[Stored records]
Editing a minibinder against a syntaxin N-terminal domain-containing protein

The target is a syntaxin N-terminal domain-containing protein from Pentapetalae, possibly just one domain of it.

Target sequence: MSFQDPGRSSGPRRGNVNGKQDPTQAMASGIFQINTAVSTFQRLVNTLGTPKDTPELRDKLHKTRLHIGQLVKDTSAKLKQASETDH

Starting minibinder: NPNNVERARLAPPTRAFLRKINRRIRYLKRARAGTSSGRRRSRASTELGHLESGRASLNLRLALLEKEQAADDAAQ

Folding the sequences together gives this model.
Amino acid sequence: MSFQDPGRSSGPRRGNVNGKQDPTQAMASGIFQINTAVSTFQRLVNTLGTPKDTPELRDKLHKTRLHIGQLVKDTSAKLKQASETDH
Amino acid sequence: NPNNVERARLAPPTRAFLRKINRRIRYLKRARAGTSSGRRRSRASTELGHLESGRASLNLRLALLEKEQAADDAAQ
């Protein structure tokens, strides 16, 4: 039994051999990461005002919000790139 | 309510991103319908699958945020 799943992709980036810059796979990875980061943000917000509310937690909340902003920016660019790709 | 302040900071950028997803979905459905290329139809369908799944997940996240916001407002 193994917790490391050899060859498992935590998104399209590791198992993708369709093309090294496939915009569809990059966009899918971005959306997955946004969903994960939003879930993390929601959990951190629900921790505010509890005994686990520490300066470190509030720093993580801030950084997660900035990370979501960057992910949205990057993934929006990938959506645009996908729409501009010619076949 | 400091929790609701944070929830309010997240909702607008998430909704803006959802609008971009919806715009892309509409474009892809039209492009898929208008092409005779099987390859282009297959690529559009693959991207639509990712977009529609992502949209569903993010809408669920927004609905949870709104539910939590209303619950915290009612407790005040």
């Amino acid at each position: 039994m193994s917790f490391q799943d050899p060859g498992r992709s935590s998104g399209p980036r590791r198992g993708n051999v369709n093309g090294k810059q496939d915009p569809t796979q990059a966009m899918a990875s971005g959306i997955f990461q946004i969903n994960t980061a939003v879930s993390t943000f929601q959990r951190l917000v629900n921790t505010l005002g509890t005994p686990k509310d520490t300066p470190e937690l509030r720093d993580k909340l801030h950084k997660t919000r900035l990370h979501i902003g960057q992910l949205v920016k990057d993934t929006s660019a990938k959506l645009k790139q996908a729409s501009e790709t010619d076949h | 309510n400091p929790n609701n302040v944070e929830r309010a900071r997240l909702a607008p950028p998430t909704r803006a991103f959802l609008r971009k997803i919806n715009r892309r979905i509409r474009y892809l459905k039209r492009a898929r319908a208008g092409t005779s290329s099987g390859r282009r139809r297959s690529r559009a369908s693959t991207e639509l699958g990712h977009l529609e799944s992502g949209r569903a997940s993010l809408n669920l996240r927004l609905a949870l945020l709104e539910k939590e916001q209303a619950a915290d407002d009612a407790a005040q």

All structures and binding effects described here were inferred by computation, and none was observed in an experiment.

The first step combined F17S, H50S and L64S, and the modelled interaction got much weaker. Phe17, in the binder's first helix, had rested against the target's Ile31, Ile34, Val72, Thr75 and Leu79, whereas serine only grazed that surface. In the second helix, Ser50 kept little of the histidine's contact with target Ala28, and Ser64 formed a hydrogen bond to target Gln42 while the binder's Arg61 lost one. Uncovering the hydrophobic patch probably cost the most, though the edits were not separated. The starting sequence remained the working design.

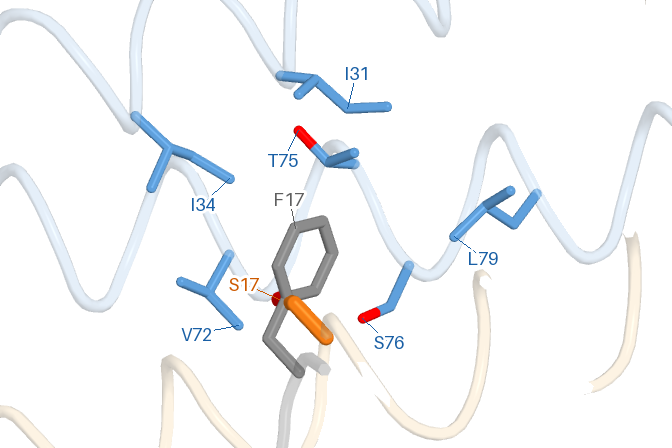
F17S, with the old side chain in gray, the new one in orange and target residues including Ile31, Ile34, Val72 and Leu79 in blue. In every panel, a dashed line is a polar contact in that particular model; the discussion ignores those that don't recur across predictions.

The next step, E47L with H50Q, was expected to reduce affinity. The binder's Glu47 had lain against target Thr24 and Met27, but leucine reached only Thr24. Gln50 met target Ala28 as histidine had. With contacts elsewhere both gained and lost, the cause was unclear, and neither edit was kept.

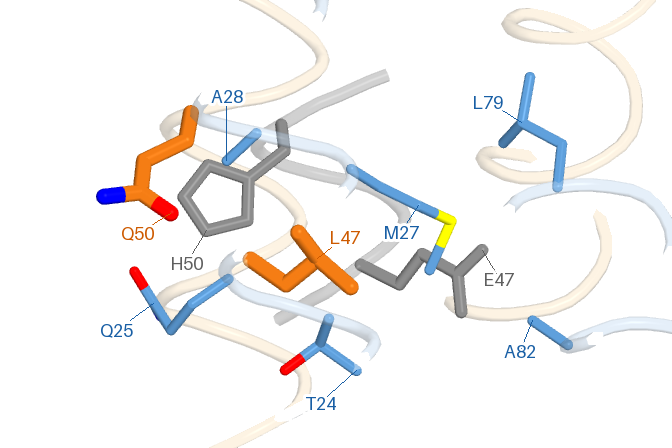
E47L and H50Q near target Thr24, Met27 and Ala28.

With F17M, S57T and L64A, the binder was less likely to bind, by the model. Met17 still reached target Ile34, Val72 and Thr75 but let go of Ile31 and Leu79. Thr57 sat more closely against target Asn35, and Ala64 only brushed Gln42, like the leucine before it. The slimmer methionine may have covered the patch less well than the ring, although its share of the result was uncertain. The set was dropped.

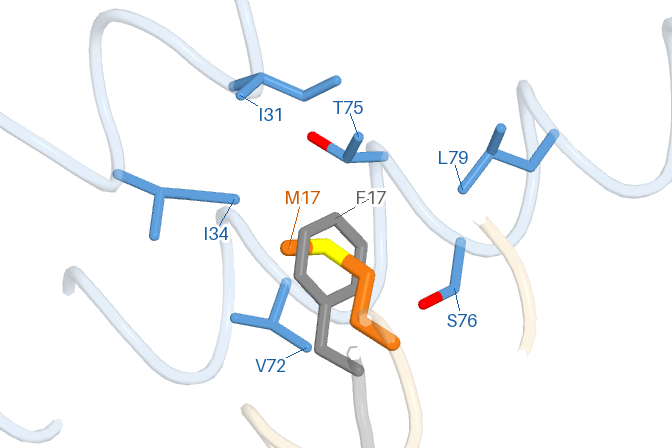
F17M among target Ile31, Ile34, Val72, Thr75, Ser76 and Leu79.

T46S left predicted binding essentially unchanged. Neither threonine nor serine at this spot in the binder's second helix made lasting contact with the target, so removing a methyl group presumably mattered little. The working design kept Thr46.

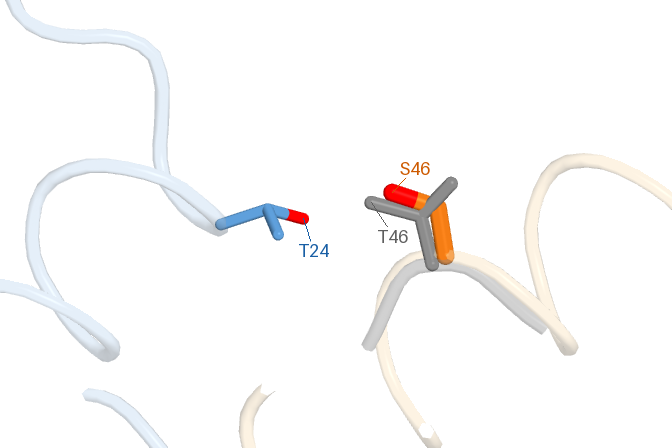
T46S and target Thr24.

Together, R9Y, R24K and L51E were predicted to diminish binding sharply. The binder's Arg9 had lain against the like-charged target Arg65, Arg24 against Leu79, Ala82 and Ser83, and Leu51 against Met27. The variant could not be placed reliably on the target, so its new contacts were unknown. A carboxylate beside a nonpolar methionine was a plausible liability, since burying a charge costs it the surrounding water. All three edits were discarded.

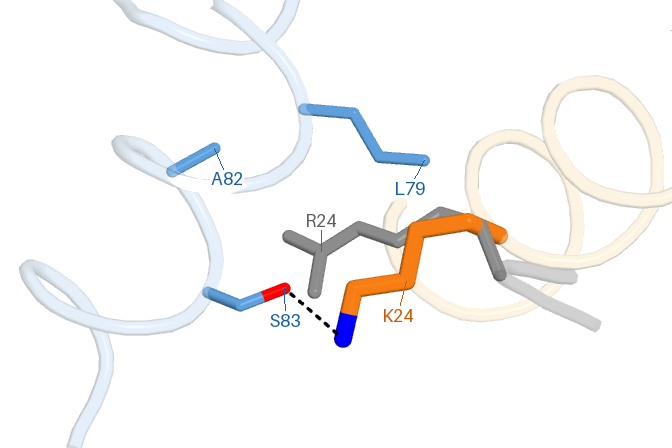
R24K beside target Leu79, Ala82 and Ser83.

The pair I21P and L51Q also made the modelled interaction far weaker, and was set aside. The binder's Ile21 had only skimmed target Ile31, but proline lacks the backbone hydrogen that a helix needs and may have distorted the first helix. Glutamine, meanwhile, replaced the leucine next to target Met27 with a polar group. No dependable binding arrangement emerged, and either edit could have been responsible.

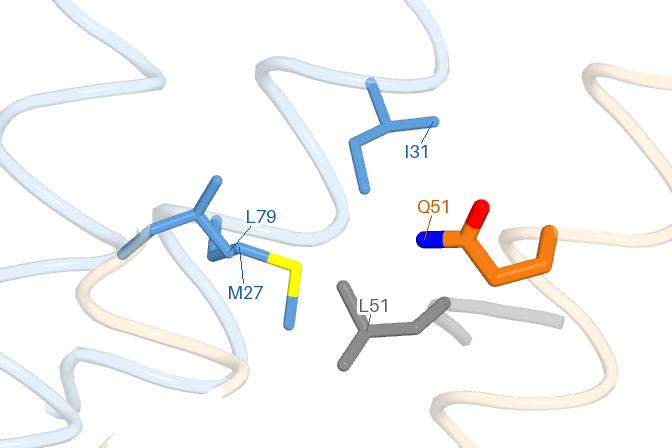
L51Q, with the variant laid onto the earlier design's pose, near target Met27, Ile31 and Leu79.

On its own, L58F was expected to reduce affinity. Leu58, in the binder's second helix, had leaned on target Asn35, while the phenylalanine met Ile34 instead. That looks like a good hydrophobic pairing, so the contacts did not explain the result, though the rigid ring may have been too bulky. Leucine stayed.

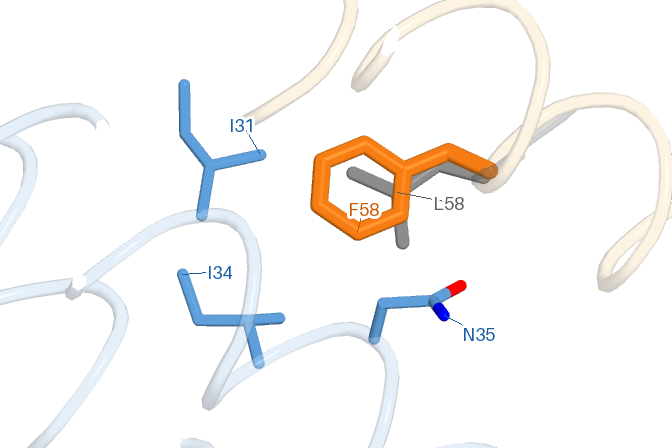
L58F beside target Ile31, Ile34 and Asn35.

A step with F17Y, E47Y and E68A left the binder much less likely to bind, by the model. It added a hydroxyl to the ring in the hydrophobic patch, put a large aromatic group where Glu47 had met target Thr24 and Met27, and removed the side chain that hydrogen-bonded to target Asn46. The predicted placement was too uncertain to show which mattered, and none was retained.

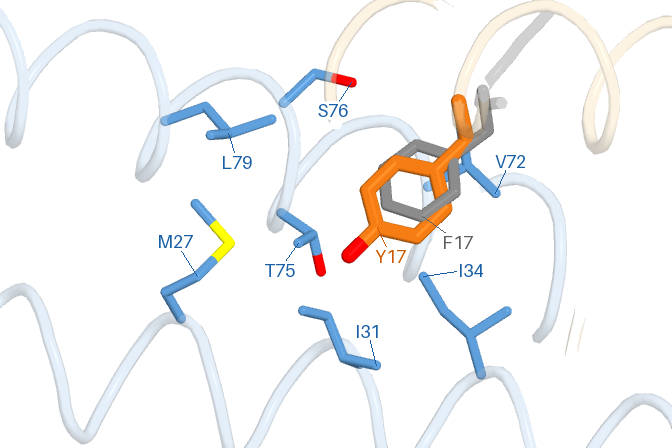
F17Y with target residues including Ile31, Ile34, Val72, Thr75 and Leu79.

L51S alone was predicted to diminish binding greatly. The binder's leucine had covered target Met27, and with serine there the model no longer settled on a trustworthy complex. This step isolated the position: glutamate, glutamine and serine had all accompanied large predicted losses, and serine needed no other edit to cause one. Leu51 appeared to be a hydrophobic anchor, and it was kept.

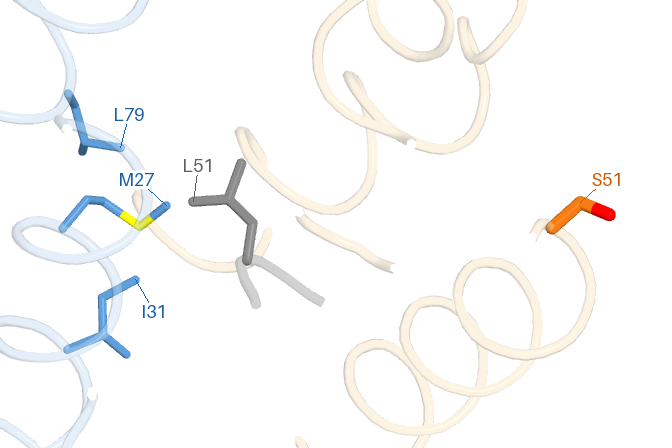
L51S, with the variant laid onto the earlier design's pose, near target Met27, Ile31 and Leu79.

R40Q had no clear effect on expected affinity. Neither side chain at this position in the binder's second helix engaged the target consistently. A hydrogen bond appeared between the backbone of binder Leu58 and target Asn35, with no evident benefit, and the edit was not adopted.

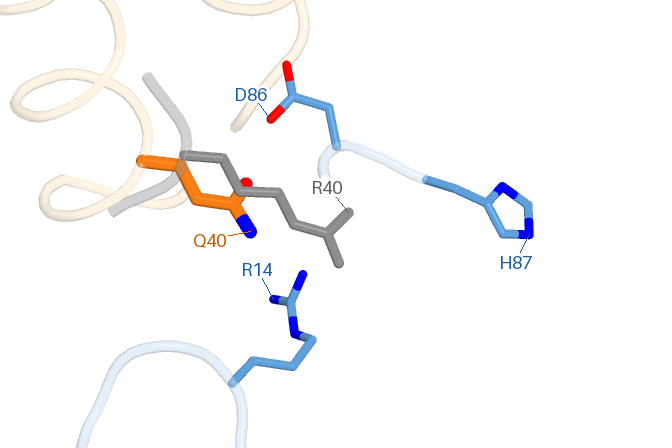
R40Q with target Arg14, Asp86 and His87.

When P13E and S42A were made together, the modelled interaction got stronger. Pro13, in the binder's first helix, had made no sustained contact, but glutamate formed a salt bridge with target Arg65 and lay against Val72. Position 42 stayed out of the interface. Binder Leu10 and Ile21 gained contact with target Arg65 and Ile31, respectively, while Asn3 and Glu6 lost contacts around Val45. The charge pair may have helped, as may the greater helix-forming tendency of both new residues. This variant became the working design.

PROBLEM DETAILS = Apply a filter for "serine" to the data above, then copy each line that matches.

EXPECTED OUTPUT =
The first step combined F17S, H50S and L64S, and the modelled interaction got much weaker. Phe17, in the binder's first helix, had rested against the target's Ile31, Ile34, Val72, Thr75 and Leu79, whereas serine only grazed that surface. In the second helix, Ser50 kept little of the histidine's contact with target Ala28, and Ser64 formed a hydrogen bond to target Gln42 while the binder's Arg61 lost one. Uncovering the hydrophobic patch probably cost the most, though the edits were not separated. The starting sequence remained the working design.
T46S left predicted binding essentially unchanged. Neither threonine nor serine at this spot in the binder's second helix made lasting contact with the target, so removing a methyl group presumably mattered little. The working design kept Thr46.
L51S alone was predicted to diminish binding greatly. The binder's leucine had covered target Met27, and with serine there the model no longer settled on a trustworthy complex. This step isolated the position: glutamate, glutamine and serine had all accompanied large predicted losses, and serine needed no other edit to cause one. Leu51 appeared to be a hydrophobic anchor, and it was kept.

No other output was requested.